Set down a word-for-word copy of the data below, limited to the lines from the first through the line with "Starting nanobody, numbered".

• [Stored items]
════

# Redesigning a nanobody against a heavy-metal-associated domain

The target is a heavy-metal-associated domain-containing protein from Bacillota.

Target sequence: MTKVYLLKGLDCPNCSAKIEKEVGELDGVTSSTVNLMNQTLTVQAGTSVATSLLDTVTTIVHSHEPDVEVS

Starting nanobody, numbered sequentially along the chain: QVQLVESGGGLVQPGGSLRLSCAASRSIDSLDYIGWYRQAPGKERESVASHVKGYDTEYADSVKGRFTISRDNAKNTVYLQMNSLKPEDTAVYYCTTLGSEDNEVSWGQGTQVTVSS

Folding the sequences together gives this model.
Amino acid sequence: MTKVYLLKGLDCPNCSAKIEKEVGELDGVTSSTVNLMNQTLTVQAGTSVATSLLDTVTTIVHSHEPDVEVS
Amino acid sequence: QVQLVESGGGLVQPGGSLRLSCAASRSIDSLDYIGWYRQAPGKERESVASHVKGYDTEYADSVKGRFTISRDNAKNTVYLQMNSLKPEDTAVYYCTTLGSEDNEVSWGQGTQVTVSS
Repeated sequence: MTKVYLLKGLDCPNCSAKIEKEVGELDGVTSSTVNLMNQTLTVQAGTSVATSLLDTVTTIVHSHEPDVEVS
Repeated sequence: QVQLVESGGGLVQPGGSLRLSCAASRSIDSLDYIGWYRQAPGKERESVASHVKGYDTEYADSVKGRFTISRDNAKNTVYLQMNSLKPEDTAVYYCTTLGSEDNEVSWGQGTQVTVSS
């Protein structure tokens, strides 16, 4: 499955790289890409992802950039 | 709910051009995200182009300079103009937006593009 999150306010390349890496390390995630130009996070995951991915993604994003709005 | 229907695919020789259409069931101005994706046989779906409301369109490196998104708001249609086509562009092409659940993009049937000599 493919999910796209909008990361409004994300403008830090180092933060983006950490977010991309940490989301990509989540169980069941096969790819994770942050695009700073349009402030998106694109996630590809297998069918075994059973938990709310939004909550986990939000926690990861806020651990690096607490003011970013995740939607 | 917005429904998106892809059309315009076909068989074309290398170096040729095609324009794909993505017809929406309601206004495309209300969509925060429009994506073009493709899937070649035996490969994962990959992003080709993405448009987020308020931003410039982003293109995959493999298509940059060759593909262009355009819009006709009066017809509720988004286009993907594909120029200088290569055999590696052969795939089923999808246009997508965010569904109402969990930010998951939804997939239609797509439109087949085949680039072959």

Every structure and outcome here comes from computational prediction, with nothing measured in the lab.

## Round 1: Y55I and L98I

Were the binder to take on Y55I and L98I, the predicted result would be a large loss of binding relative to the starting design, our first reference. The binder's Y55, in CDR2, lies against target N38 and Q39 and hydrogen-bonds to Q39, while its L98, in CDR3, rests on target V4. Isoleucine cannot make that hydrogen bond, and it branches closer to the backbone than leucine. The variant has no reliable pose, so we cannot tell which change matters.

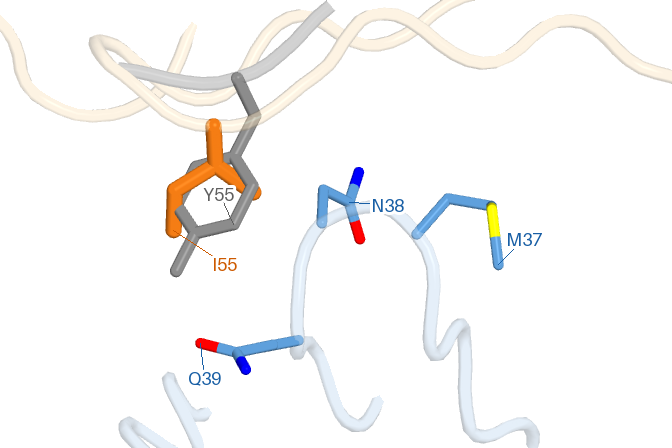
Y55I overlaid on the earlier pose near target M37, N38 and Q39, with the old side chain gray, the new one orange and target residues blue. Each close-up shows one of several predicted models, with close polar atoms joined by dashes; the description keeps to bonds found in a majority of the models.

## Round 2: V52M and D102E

════

• [TASK SOLUTION]
# Redesigning a nanobody against a heavy-metal-associated domain

The target is a heavy-metal-associated domain-containing protein from Bacillota.

Target sequence: MTKVYLLKGLDCPNCSAKIEKEVGELDGVTSSTVNLMNQTLTVQAGTSVATSLLDTVTTIVHSHEPDVEVS

Starting nanobody, numbered sequentially along the chain: QVQLVESGGGLVQPGGSLRLSCAASRSIDSLDYIGWYRQAPGKERESVASHVKGYDTEYADSVKGRFTISRDNAKNTVYLQMNSLKPEDTAVYYCTTLGSEDNEVSWGQGTQVTVSS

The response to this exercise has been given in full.